__About this task__: Write out exactly the lines below starting at the one containing "Heavy-chain Leu33→Ile near" and ending at the one containing "Interviewer: What about heavy-chain Asp102→Phe". Omit every picture.

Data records
---*---

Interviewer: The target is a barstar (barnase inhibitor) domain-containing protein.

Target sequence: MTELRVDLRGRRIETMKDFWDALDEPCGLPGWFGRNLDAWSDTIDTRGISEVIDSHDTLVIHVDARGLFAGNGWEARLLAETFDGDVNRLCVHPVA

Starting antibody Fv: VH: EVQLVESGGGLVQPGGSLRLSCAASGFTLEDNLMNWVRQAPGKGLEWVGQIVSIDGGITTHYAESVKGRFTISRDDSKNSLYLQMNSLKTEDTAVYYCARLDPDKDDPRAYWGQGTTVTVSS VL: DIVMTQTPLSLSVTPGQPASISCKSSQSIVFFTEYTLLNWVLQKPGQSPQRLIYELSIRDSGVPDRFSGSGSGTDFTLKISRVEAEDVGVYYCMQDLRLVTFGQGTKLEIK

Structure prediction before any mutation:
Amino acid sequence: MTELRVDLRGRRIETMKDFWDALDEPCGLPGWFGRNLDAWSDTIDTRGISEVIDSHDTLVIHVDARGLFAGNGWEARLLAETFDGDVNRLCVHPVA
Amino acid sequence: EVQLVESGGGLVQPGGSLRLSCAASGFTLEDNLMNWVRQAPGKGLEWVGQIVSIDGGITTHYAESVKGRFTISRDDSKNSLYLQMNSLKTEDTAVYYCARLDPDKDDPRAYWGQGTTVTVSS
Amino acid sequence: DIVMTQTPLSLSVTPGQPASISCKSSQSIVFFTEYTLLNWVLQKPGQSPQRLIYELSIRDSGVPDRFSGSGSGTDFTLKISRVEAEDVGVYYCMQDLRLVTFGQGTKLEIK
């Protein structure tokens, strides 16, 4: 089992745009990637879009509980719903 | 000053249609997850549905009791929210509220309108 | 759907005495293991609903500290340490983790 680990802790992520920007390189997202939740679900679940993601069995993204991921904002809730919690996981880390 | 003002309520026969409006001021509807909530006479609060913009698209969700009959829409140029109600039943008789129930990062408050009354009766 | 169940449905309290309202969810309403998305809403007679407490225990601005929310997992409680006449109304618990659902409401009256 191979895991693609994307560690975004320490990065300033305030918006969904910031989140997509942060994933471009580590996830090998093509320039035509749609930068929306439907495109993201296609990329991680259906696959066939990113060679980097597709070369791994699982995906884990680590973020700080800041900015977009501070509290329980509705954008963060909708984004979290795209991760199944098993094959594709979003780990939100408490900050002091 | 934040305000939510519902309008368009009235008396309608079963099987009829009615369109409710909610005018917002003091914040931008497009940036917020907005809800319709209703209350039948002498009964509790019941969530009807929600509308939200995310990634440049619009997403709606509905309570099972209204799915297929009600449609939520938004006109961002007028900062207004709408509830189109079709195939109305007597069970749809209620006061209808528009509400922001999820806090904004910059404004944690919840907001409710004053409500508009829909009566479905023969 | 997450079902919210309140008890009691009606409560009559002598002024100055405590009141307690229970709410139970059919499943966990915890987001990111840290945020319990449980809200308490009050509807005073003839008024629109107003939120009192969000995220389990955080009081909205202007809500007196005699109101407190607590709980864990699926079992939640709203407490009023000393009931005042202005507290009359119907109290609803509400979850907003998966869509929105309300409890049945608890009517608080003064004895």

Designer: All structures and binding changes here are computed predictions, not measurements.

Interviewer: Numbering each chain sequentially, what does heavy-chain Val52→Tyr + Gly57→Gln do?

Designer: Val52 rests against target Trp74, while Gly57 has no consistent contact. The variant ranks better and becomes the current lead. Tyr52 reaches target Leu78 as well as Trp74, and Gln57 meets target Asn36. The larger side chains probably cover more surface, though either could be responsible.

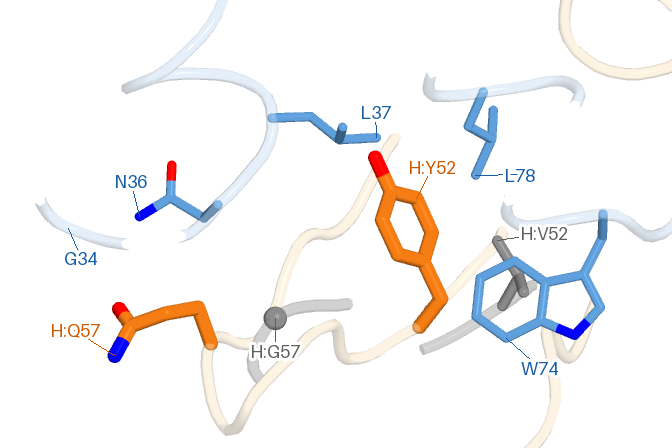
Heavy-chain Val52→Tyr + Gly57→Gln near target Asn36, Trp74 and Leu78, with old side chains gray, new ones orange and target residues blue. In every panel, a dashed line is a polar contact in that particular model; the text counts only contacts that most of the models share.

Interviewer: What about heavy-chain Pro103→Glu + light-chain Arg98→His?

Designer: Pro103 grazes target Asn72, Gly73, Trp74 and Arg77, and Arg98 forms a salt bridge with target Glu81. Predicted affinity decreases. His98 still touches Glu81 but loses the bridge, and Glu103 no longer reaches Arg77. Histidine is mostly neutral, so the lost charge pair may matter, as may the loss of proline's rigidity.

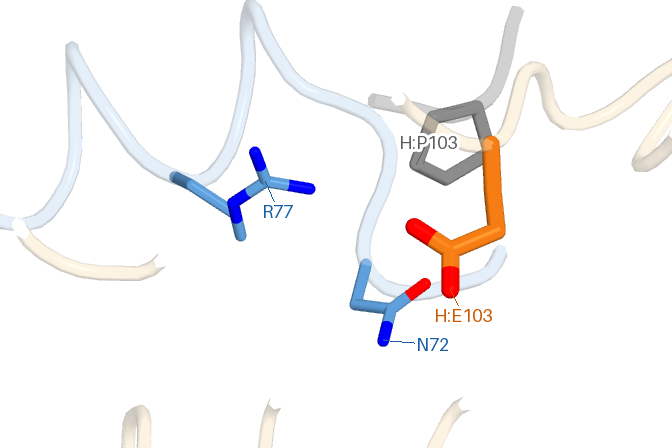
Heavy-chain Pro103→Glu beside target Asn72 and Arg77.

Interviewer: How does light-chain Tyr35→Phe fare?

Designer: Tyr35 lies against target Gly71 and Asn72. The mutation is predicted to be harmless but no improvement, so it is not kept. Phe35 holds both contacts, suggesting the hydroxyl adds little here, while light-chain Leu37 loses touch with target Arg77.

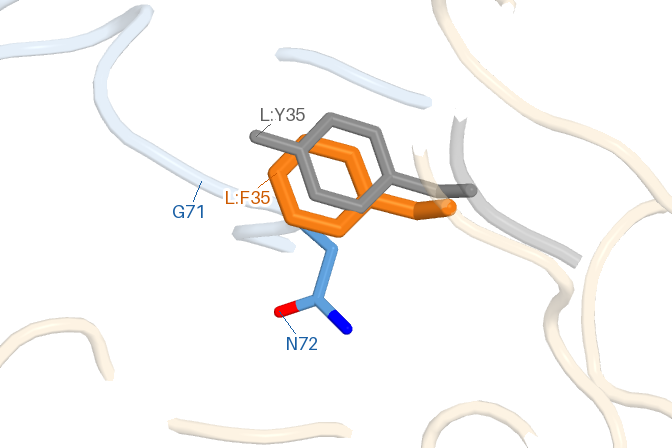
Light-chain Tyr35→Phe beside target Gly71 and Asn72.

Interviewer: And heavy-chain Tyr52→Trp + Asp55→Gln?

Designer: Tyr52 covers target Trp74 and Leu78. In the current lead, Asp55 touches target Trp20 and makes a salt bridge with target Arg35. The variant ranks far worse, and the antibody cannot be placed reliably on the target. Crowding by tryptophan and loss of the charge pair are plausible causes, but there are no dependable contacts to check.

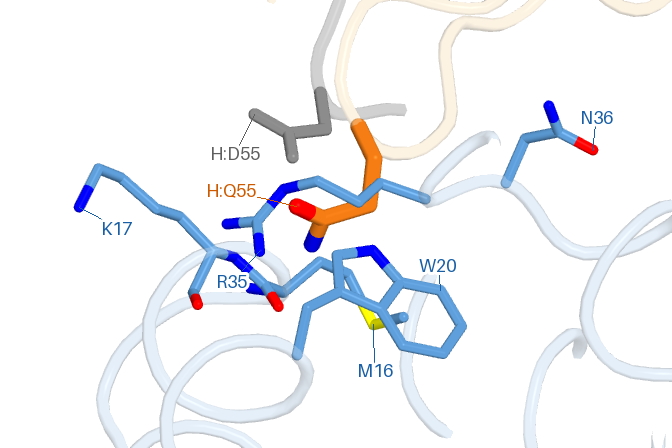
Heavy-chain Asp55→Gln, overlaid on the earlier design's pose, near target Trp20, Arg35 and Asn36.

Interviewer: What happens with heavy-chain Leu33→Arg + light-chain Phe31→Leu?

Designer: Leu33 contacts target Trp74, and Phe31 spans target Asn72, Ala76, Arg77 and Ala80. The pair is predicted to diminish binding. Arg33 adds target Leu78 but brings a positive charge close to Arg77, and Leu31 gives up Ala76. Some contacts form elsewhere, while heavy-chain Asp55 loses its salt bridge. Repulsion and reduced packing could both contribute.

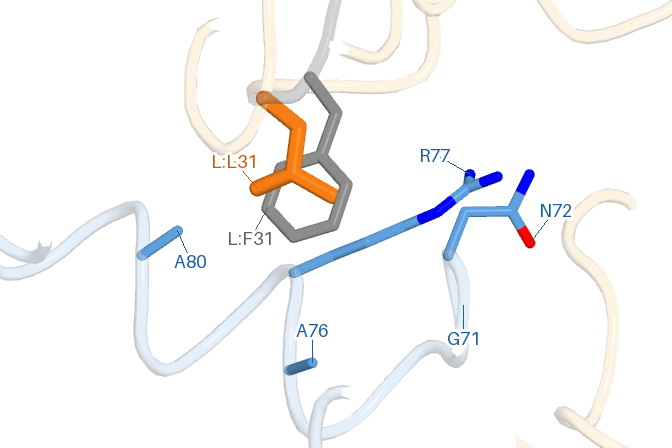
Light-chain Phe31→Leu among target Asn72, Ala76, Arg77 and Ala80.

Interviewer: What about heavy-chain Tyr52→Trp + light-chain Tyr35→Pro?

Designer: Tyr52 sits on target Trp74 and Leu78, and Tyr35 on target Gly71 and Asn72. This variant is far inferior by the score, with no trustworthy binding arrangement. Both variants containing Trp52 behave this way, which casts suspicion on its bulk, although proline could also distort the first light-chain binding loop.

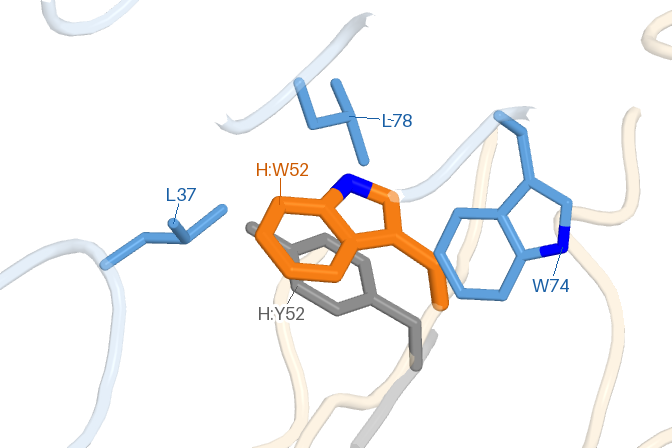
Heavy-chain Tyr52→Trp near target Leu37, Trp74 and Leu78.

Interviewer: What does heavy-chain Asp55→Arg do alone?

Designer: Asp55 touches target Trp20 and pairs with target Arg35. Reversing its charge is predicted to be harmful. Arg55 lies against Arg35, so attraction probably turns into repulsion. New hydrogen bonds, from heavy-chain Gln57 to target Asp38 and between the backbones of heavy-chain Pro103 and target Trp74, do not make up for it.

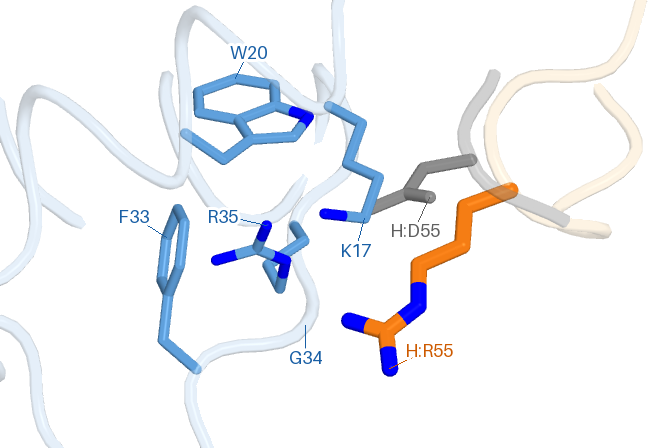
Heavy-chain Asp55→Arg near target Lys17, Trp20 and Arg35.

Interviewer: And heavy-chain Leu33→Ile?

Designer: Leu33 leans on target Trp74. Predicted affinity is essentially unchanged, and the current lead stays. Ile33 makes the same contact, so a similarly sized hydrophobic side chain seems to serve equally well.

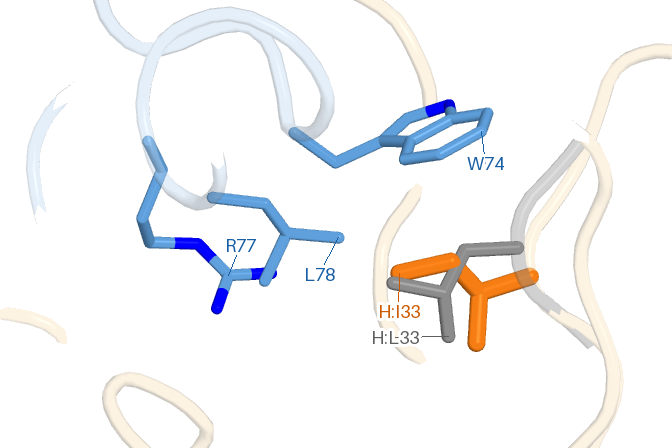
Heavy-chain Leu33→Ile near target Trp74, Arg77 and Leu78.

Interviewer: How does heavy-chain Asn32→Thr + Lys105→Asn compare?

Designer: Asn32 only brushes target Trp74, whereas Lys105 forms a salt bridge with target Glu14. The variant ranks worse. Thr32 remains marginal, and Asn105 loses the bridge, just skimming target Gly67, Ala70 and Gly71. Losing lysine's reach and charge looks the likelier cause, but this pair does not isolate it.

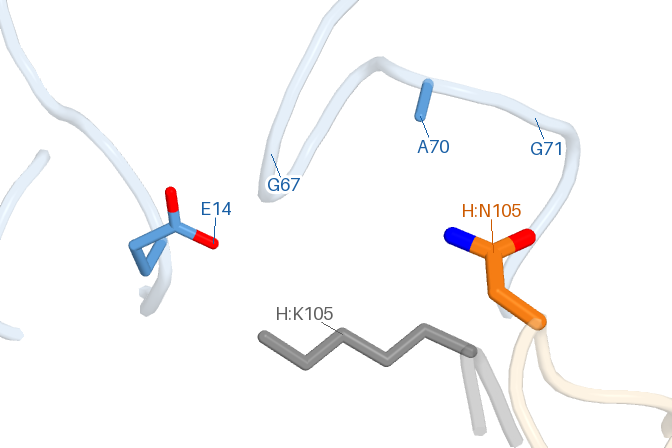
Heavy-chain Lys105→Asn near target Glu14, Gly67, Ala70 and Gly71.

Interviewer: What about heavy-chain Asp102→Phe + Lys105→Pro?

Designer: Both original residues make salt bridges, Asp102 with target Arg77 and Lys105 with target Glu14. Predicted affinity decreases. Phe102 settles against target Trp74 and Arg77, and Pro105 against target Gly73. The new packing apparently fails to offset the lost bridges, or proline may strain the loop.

---*---

__Solution for this problem__:
Heavy-chain Leu33→Ile near target Trp74, Arg77 and Leu78.

Interviewer: How does heavy-chain Asn32→Thr + Lys105→Asn compare?

Designer: Asn32 only brushes target Trp74, whereas Lys105 forms a salt bridge with target Glu14. The variant ranks worse. Thr32 remains marginal, and Asn105 loses the bridge, just skimming target Gly67, Ala70 and Gly71. Losing lysine's reach and charge looks the likelier cause, but this pair does not isolate it.

Heavy-chain Lys105→Asn near target Glu14, Gly67, Ala70 and Gly71.

Interviewer: What about heavy-chain Asp102→Phe + Lys105→Pro?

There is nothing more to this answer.